### [REQUIRED WORK]
With the line containing "R31Q among the" as the start and the line containing "R35L with the target's C16, C17, E20 and E21." as the end, transcribe that span of the entries below exactly, including both.

### [EXTRACTED DATA]
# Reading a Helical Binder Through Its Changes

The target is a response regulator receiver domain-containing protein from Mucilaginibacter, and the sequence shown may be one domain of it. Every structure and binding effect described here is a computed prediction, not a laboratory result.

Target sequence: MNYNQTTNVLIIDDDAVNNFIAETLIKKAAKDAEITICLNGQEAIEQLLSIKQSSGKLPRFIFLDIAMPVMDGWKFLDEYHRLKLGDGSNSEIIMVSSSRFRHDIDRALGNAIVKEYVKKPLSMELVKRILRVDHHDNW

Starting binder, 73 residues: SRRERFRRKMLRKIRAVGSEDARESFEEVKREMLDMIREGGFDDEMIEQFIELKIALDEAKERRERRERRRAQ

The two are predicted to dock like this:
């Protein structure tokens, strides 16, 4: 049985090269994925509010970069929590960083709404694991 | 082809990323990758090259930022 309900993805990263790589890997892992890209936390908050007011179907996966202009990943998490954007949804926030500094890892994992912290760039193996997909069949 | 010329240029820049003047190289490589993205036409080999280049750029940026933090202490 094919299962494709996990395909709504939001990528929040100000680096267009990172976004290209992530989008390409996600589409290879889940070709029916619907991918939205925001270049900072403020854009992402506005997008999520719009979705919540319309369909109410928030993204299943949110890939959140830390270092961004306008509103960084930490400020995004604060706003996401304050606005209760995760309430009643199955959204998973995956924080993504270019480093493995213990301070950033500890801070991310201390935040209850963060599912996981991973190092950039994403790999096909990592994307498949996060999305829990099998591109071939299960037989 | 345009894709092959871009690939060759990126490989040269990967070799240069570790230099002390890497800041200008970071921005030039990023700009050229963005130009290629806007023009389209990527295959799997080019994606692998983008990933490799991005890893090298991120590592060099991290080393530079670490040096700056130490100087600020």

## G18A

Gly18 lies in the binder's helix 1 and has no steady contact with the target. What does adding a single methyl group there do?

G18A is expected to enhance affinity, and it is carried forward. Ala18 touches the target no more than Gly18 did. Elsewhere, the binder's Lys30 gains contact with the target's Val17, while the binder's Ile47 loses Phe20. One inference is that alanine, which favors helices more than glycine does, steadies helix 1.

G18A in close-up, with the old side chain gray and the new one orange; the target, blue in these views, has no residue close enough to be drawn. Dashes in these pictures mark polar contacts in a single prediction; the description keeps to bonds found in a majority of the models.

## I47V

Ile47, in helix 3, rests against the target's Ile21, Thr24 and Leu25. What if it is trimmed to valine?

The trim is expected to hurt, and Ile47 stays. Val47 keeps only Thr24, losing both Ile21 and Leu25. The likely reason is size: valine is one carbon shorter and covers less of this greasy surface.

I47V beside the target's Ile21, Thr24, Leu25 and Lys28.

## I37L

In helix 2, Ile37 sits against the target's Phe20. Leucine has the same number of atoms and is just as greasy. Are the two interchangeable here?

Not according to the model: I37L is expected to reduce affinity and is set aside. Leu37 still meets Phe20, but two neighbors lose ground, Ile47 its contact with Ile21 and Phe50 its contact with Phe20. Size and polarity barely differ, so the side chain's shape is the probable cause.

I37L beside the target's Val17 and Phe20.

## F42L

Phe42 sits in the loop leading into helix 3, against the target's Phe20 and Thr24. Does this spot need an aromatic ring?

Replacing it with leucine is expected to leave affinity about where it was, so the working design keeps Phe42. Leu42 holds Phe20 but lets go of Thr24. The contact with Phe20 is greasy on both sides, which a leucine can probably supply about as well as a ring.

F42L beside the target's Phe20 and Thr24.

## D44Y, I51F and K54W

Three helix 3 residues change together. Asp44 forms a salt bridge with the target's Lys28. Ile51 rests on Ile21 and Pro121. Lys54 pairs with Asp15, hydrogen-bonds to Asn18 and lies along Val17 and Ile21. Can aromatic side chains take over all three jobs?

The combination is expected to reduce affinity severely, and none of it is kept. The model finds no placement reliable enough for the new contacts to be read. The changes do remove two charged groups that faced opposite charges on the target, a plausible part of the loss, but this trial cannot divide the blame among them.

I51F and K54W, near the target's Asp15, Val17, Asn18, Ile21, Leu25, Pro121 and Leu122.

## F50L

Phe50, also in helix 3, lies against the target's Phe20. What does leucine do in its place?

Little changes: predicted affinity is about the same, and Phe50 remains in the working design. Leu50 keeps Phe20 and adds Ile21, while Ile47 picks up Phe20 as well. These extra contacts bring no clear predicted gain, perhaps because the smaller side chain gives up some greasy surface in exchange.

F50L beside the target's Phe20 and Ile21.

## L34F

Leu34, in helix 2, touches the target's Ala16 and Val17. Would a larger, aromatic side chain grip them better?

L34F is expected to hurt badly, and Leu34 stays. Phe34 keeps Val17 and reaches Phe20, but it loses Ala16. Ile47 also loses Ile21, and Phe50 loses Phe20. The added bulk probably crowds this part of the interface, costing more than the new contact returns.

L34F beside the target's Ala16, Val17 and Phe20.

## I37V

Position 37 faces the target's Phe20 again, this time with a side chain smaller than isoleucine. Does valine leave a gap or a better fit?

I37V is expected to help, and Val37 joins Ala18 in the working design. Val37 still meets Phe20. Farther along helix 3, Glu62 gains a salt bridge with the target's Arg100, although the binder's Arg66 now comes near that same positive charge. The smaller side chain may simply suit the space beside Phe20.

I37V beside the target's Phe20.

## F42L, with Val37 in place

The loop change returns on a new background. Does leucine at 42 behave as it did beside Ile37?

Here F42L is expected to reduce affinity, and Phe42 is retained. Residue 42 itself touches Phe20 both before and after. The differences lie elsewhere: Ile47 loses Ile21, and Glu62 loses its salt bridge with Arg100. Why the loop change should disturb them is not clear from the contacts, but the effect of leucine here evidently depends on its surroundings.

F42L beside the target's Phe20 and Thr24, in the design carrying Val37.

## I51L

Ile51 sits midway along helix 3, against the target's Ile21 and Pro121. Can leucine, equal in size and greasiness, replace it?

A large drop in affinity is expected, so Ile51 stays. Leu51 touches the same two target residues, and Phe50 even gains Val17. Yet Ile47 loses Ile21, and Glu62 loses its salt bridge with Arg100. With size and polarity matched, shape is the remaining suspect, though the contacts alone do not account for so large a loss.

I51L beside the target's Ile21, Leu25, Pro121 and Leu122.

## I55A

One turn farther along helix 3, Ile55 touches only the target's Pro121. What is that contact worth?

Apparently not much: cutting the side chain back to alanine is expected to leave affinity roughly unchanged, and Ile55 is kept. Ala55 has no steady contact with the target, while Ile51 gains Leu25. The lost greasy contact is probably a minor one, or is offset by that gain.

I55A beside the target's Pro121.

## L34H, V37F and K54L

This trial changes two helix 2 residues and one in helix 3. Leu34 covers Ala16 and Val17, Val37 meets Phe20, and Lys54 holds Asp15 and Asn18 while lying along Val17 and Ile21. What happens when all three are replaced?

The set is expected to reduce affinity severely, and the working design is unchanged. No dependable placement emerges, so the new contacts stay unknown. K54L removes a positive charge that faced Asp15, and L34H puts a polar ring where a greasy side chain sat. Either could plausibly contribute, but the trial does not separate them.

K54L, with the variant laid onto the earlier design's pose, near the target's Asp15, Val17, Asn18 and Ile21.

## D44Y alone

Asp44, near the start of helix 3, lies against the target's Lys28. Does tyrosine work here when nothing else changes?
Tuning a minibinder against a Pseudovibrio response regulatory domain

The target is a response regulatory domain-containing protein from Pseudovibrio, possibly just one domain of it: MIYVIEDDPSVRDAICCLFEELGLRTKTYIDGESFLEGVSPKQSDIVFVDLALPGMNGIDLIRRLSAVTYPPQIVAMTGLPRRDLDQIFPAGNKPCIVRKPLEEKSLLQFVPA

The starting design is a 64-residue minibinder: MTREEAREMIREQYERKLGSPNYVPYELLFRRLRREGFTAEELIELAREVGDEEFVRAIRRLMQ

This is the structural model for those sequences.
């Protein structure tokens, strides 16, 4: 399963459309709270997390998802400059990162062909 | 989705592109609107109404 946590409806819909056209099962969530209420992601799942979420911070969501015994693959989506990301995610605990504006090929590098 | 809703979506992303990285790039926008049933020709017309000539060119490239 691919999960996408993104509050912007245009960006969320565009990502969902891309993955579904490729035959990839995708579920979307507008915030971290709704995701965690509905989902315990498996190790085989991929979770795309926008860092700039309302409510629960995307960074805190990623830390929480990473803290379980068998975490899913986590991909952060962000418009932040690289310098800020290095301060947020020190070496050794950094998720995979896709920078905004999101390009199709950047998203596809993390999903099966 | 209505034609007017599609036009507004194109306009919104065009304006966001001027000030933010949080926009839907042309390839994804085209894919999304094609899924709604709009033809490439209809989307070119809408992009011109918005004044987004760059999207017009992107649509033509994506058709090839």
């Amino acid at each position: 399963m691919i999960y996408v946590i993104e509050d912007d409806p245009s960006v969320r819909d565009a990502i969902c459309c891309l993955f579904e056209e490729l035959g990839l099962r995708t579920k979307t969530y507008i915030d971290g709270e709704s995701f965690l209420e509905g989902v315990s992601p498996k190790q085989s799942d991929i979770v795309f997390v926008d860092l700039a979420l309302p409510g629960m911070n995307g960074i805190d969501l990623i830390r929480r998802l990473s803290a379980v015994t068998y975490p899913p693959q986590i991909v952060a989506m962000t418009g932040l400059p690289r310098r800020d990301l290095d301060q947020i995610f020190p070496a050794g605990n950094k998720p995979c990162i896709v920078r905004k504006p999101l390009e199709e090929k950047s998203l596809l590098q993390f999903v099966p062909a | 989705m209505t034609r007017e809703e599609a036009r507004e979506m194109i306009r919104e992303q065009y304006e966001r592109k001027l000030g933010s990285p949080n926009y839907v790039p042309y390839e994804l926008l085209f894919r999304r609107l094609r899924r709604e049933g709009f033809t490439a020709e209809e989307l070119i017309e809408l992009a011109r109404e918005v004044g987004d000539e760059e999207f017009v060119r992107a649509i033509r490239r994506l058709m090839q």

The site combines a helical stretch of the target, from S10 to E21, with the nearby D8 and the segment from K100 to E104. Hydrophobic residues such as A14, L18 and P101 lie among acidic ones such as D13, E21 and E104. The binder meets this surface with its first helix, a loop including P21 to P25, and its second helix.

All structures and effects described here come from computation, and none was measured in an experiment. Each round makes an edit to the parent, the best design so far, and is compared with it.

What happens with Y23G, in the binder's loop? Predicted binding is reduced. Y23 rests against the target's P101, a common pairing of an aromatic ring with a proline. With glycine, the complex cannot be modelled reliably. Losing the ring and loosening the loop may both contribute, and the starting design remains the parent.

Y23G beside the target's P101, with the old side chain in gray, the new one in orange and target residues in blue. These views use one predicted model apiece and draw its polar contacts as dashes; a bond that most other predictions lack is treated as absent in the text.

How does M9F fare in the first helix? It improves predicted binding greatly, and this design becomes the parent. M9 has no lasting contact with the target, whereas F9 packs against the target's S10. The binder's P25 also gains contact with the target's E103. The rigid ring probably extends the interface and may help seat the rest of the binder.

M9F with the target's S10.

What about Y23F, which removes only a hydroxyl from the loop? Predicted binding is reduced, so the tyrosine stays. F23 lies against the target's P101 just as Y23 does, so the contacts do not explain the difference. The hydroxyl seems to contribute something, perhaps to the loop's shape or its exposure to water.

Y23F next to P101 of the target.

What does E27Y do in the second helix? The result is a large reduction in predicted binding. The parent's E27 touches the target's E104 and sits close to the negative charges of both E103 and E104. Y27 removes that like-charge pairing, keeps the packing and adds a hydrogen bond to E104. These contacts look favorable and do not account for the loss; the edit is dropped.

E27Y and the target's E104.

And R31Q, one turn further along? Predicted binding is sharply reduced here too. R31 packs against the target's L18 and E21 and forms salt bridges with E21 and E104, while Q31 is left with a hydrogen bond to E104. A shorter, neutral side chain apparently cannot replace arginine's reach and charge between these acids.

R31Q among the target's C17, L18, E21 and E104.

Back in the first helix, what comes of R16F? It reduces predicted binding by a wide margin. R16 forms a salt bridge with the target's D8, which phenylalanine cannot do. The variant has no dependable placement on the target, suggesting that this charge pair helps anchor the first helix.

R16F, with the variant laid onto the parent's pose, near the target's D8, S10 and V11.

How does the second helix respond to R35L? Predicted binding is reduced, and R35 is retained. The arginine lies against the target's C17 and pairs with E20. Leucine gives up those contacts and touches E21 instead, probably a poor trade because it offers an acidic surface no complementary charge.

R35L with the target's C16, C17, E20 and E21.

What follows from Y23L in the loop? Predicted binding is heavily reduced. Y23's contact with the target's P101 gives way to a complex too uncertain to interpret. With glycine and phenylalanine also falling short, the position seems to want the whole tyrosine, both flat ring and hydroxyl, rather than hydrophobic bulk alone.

### [RESULT FOR THIS TASK]
R31Q among the target's C17, L18, E21 and E104.

Back in the first helix, what comes of R16F? It reduces predicted binding by a wide margin. R16 forms a salt bridge with the target's D8, which phenylalanine cannot do. The variant has no dependable placement on the target, suggesting that this charge pair helps anchor the first helix.

R16F, with the variant laid onto the parent's pose, near the target's D8, S10 and V11.

How does the second helix respond to R35L? Predicted binding is reduced, and R35 is retained. The arginine lies against the target's C17 and pairs with E20. Leucine gives up those contacts and touches E21 instead, probably a poor trade because it offers an acidic surface no complementary charge.

R35L with the target's C16, C17, E20 and E21.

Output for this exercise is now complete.